Some indigenous peoples wear body paint, and most most of the indigenous communities who paint their bodies live in areas where there is an abundance of bloodsucking horseflies, mosquitoes or tsetse flies. 

Where insects bite people there is a risk of bacteria, parasites and other pathogens being transferred. More insects, more risk. Did paint come into popularity for protection it might offer? A new study set out to find if the two were linked, and not just cultural decoration. 

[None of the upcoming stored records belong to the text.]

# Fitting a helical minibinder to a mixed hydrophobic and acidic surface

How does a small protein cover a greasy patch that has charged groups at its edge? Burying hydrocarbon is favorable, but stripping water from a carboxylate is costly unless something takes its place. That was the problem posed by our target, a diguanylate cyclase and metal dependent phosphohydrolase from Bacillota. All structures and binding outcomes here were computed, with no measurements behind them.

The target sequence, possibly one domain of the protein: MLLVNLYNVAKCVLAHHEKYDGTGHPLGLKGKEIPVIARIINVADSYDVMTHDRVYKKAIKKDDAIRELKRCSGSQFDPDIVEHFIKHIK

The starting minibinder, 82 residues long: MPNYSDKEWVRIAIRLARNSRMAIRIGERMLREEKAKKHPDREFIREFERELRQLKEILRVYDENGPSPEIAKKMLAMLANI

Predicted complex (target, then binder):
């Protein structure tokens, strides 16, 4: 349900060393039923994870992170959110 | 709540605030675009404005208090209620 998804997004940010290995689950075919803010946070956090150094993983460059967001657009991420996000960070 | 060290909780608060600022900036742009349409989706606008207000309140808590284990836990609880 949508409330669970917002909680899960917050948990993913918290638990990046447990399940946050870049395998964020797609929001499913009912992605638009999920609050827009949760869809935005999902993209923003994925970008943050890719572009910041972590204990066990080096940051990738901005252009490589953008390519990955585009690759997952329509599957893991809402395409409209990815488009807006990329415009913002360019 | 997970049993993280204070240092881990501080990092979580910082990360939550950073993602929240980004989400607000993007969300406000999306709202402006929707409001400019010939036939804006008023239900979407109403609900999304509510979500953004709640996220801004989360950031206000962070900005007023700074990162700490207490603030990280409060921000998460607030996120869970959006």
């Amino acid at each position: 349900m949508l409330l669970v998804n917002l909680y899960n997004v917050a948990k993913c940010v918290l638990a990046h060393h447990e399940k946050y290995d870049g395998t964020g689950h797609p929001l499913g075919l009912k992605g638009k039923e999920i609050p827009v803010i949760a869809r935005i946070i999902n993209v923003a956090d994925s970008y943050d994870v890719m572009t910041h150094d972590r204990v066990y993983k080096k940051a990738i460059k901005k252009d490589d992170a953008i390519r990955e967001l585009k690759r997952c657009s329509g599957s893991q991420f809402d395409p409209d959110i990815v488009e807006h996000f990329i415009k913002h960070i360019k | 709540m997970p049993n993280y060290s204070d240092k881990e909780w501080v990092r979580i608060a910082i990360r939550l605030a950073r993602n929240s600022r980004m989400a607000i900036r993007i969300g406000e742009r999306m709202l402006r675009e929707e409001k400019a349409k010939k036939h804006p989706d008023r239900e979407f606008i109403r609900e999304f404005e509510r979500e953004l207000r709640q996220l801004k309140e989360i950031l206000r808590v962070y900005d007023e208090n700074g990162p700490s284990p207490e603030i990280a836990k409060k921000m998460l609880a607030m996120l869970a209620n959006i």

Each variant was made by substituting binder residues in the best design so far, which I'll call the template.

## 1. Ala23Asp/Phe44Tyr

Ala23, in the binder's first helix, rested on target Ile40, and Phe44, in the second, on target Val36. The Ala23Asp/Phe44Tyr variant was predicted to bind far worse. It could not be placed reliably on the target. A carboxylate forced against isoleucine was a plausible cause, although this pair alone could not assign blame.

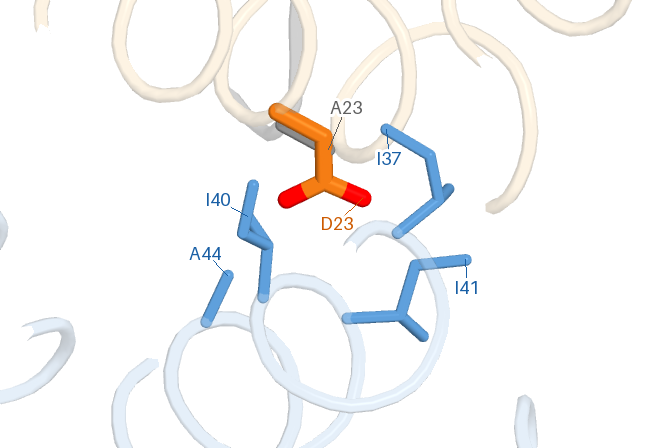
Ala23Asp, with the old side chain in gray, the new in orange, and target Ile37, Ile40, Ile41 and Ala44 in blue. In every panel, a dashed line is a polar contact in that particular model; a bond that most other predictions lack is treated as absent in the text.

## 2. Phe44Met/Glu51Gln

“Body-painting began long before humans started to wear clothes. There are archaeological finds that include markings on the walls of caves where Neanderthals lived. They suggest that they had been body-painted with earth pigments such as ochre,” says Susanne Åkesson, who previously claimed that zebra’s stripes act as protection against horseflies. They also contend that pale fur on horses can provide protection over dark fur, and their work won the IgNobel Prize in 2016. 


Photo: Gabor Horvath

For a new experiments about humans, the researchers painted three plastic models of humans: one dark, one dark with pale stripes and one beige. They then covered the three models with a layer of insect glue. The dark model attracted ten times more horseflies than the striped model, and the beige model attracted twice as many as the striped one. They also examined whether the attraction of horseflies differed between models that were lying down or standing up. The results show that only females were attracted to the standing models, whereas both males and females were drawn to the supine models.

 “These results are in line with previous experiments in which we showed that males gravitate towards water in order to drink and land on surfaces that reflect horizontal, linear polarised light, such as signals from a water surface. Females that bite and suck blood from host animals respond to the same signals as the males, but also to light signals from in the vertical plane, such as the standing models,” concludes Åkesson.